→ **MATERIAL PROVIDED**:
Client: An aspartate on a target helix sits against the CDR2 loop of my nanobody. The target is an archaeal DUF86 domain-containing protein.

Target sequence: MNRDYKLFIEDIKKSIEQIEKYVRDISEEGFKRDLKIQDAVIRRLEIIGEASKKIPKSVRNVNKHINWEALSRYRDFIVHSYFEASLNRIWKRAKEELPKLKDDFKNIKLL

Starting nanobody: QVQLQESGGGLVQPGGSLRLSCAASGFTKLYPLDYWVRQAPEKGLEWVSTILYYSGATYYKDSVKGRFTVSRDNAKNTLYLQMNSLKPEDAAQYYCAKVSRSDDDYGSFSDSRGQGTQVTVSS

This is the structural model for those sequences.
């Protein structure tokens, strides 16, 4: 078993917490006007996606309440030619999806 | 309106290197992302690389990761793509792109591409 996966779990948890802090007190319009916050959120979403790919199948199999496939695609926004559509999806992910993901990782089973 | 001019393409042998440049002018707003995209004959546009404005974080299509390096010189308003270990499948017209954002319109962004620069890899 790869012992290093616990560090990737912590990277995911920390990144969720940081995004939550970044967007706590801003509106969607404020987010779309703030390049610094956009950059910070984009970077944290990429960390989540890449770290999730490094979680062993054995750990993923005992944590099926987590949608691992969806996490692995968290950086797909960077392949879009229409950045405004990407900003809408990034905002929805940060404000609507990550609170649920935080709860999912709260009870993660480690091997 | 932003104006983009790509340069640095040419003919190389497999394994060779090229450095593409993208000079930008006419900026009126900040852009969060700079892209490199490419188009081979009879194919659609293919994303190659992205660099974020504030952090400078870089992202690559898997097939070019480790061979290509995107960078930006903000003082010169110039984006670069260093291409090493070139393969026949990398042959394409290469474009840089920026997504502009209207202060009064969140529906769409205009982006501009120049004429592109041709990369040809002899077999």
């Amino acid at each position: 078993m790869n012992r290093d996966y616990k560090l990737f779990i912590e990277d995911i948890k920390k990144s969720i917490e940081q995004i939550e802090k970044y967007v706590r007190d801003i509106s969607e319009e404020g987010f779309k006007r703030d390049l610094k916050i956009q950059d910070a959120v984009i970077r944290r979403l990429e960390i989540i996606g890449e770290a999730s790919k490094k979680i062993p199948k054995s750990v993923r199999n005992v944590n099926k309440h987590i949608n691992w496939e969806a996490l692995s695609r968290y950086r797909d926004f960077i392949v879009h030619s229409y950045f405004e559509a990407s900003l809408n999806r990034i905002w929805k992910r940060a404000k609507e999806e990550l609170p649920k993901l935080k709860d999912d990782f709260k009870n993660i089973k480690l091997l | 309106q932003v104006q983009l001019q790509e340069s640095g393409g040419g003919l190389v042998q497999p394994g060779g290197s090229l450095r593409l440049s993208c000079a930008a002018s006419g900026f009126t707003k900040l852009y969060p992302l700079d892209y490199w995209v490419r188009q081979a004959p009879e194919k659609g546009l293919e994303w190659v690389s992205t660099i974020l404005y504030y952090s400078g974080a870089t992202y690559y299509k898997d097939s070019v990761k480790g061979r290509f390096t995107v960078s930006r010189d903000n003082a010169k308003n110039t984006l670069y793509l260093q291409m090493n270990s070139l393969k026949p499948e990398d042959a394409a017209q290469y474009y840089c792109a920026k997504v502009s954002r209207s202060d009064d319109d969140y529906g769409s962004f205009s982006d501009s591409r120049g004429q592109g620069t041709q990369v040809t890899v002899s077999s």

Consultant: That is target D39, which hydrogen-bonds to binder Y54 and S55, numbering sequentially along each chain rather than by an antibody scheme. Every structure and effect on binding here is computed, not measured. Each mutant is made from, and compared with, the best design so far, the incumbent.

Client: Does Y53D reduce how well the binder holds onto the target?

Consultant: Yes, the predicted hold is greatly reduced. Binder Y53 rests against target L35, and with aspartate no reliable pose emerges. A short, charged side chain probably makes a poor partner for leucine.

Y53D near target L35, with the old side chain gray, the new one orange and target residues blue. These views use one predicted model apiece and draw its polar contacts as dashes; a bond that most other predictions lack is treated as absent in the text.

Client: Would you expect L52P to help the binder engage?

→ **ACTION ITEM**: Only one stretch of the records above is wanted: the lines between the one holding "Client: Does Y53D" and the one holding "Consultant: Yes, the", inclusive, reproduced exactly.

→ **THE COMPLETED TASK**:
Client: Does Y53D reduce how well the binder holds onto the target?

Consultant: Yes, the predicted hold is greatly reduced. Binder Y53 rests against target L35, and with aspartate no reliable pose emerges. A short, charged side chain probably makes a poor partner for leucine.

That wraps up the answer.